The streamer said its ad-supported memberships increased 34% through the period in comparison with the identical quarter last yr.

Advertising has develop into an increasingly necessary business model for media corporations to extend streaming profitability — or, in some cases, achieve it in any respect. Netflix shares have rallied in recent quarters on the corporate’s efforts to draw subscribers to its cheaper, ad-supported offering, in addition to its crackdown on password sharing.
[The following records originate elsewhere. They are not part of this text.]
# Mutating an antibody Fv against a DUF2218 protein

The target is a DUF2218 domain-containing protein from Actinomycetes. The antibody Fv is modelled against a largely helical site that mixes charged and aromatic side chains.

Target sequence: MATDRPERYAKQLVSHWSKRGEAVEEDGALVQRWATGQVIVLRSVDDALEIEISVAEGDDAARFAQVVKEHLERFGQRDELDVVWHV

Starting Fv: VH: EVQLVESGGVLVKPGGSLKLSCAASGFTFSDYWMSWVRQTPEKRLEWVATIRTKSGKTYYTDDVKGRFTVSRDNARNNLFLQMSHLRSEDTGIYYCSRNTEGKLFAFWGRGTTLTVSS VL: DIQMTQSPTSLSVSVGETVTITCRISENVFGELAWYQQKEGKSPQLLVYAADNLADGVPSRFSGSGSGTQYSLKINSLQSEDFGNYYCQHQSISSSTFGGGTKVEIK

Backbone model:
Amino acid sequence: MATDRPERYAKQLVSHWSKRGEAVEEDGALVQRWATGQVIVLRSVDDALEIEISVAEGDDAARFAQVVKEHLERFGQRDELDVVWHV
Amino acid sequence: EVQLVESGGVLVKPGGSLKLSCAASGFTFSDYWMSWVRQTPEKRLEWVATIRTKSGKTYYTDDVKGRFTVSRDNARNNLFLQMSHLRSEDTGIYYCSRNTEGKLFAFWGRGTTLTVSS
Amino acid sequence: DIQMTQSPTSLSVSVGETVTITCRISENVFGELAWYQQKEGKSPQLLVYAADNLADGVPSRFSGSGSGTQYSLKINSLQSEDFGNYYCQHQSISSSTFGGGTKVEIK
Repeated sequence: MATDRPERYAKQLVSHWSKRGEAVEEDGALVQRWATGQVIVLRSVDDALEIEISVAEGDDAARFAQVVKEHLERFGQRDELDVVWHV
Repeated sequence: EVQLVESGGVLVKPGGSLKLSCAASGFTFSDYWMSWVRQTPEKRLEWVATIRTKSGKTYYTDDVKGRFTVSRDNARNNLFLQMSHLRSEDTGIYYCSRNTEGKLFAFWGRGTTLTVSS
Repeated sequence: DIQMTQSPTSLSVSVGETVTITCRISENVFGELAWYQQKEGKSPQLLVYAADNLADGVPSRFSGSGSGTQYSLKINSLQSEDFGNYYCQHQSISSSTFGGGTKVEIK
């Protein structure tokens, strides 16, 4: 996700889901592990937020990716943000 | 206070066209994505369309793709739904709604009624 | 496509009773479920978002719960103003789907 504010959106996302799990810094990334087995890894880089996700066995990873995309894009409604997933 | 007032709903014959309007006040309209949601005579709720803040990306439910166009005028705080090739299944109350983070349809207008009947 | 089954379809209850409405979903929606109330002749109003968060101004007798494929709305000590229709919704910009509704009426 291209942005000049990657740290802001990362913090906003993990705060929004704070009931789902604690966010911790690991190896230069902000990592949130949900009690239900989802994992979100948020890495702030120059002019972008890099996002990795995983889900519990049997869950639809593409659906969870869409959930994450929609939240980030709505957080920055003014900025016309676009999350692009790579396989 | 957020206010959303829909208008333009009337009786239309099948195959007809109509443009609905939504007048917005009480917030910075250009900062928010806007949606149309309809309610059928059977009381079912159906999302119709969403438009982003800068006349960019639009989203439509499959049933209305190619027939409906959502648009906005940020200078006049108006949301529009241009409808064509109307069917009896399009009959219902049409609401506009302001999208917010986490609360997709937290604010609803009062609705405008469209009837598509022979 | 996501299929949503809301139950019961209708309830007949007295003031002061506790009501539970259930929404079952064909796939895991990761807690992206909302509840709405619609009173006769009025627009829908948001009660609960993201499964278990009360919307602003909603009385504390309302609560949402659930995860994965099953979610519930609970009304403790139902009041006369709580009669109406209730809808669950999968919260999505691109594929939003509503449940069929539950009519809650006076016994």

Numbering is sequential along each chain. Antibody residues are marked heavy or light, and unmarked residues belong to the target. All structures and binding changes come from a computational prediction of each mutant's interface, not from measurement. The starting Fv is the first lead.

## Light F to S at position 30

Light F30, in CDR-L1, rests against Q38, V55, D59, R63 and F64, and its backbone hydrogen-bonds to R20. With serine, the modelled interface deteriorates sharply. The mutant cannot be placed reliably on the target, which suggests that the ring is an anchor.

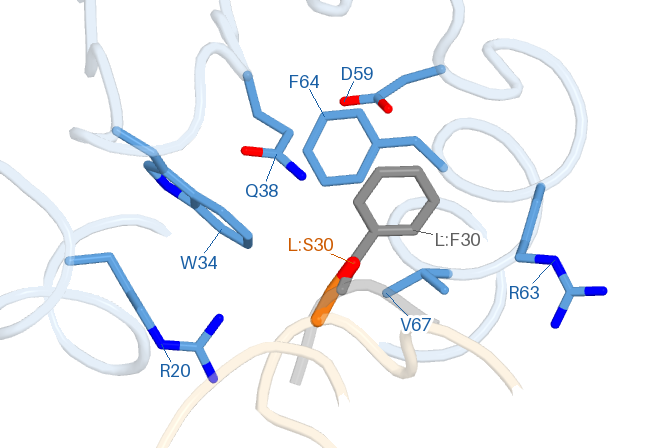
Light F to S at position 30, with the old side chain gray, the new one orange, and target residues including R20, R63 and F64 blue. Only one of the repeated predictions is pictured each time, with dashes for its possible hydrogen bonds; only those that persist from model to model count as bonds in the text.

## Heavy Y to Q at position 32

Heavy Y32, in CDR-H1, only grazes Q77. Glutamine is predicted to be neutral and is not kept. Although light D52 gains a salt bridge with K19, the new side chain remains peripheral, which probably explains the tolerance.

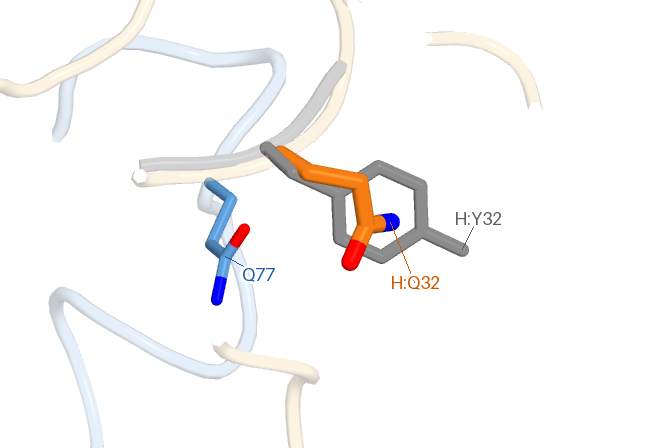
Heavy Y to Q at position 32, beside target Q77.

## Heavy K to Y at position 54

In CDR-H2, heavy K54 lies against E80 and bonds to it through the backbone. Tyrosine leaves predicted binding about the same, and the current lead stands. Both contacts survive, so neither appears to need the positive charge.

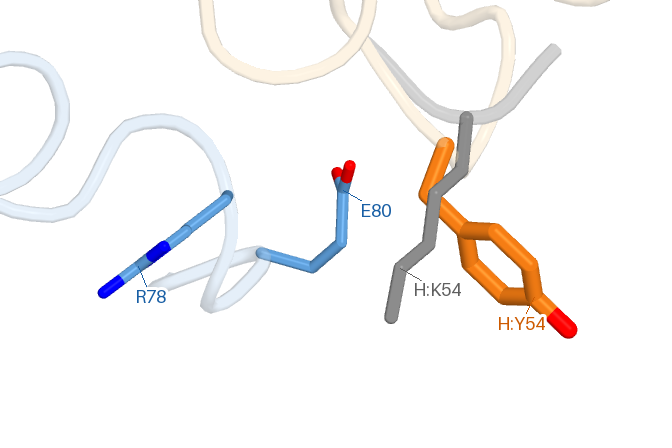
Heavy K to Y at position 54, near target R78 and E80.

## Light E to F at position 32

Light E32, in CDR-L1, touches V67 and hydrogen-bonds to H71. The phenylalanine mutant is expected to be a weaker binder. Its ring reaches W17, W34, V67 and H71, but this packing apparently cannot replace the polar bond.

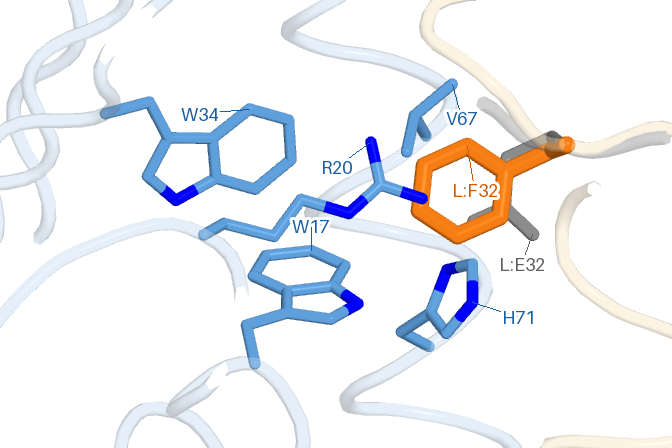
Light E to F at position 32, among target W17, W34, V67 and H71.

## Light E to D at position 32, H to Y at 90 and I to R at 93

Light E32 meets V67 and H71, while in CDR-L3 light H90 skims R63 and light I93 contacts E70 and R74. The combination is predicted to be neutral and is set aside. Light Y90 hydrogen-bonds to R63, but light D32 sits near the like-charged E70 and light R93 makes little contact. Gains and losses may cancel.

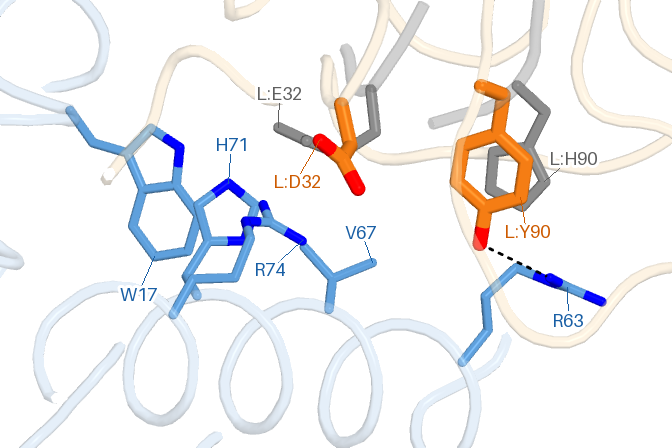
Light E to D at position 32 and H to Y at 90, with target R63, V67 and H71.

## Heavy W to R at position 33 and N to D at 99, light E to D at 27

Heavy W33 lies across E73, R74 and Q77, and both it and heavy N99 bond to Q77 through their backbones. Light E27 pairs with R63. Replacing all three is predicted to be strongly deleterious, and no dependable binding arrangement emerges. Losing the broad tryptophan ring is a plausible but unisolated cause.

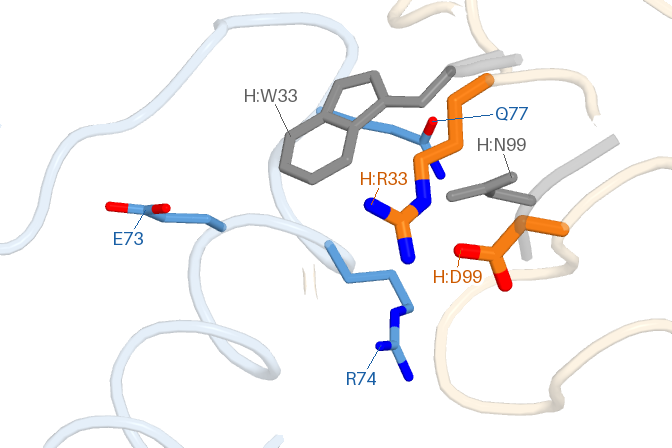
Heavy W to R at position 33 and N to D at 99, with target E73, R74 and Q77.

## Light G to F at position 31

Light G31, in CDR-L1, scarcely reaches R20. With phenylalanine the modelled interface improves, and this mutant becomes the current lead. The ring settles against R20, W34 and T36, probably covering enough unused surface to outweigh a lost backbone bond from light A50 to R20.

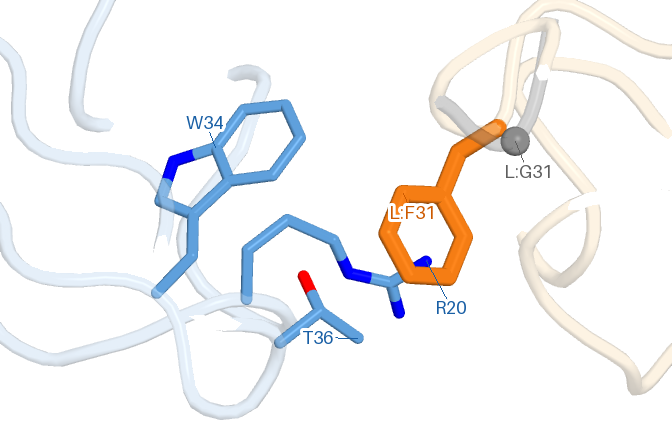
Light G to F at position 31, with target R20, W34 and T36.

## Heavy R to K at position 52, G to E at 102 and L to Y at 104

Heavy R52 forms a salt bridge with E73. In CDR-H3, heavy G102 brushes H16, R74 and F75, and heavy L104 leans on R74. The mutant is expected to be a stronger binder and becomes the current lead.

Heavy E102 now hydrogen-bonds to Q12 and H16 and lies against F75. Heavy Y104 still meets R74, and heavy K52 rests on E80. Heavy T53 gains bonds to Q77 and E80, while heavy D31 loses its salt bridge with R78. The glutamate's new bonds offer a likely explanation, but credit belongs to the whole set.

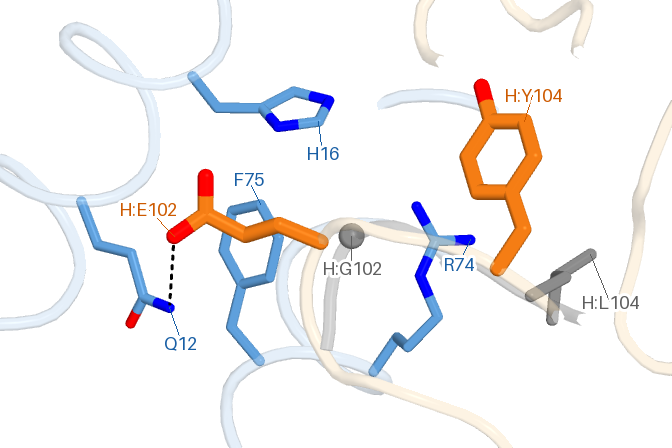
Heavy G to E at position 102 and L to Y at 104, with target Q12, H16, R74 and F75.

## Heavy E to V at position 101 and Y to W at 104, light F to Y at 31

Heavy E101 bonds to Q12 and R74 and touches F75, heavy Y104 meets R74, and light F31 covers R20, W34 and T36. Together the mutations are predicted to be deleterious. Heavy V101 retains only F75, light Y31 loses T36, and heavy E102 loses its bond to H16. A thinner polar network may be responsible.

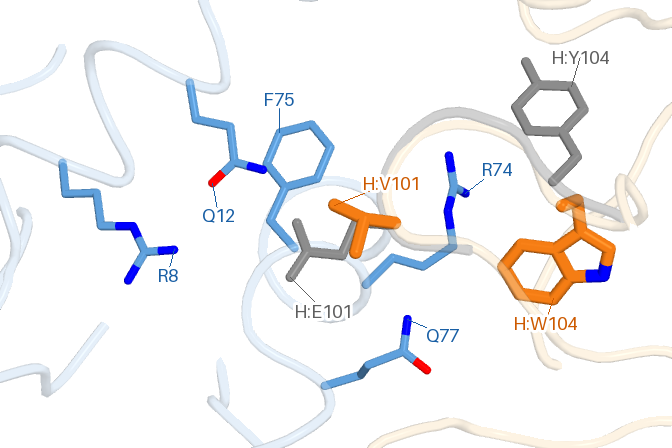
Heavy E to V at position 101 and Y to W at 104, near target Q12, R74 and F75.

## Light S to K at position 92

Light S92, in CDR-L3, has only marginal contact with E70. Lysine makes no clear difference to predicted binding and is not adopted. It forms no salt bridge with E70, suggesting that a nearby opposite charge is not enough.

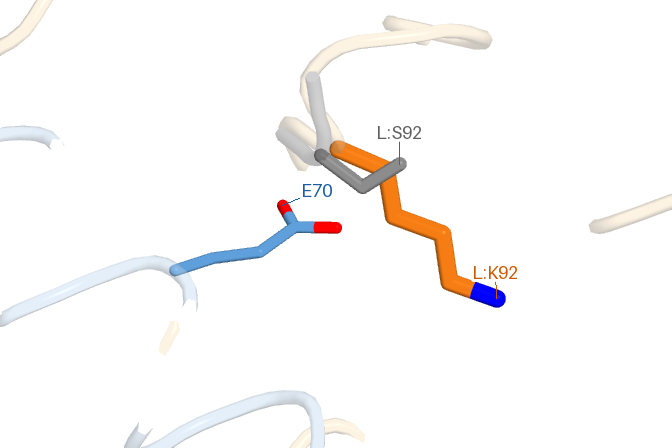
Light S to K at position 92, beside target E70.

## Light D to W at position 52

The company has developed into Period until 30 Junein comparison with Wall Street expectations:

  • Earnings per share: $4.88 versus $4.74 per share expected by LSEG
  • Revenue: $9.56 billion in comparison with the $9.53 billion expected by LSEG
  • Total variety of memberships: 277.65 million paid memberships worldwide in comparison with 274.4 million expected, in keeping with StreetAccount

Revenue was roughly $9.6 billion, a rise of 17% over the identical period last yr, primarily as a consequence of the rise in average paid memberships.

Netflix now expects revenue growth of 14 to fifteen percent for the complete yr, in comparison with the previous forecast of 13 to fifteen percent.

The company reported net income of $2.15 billion, or $4.88 per share, up from $1.49 billion, or $3.29 per share, within the second quarter of 2023.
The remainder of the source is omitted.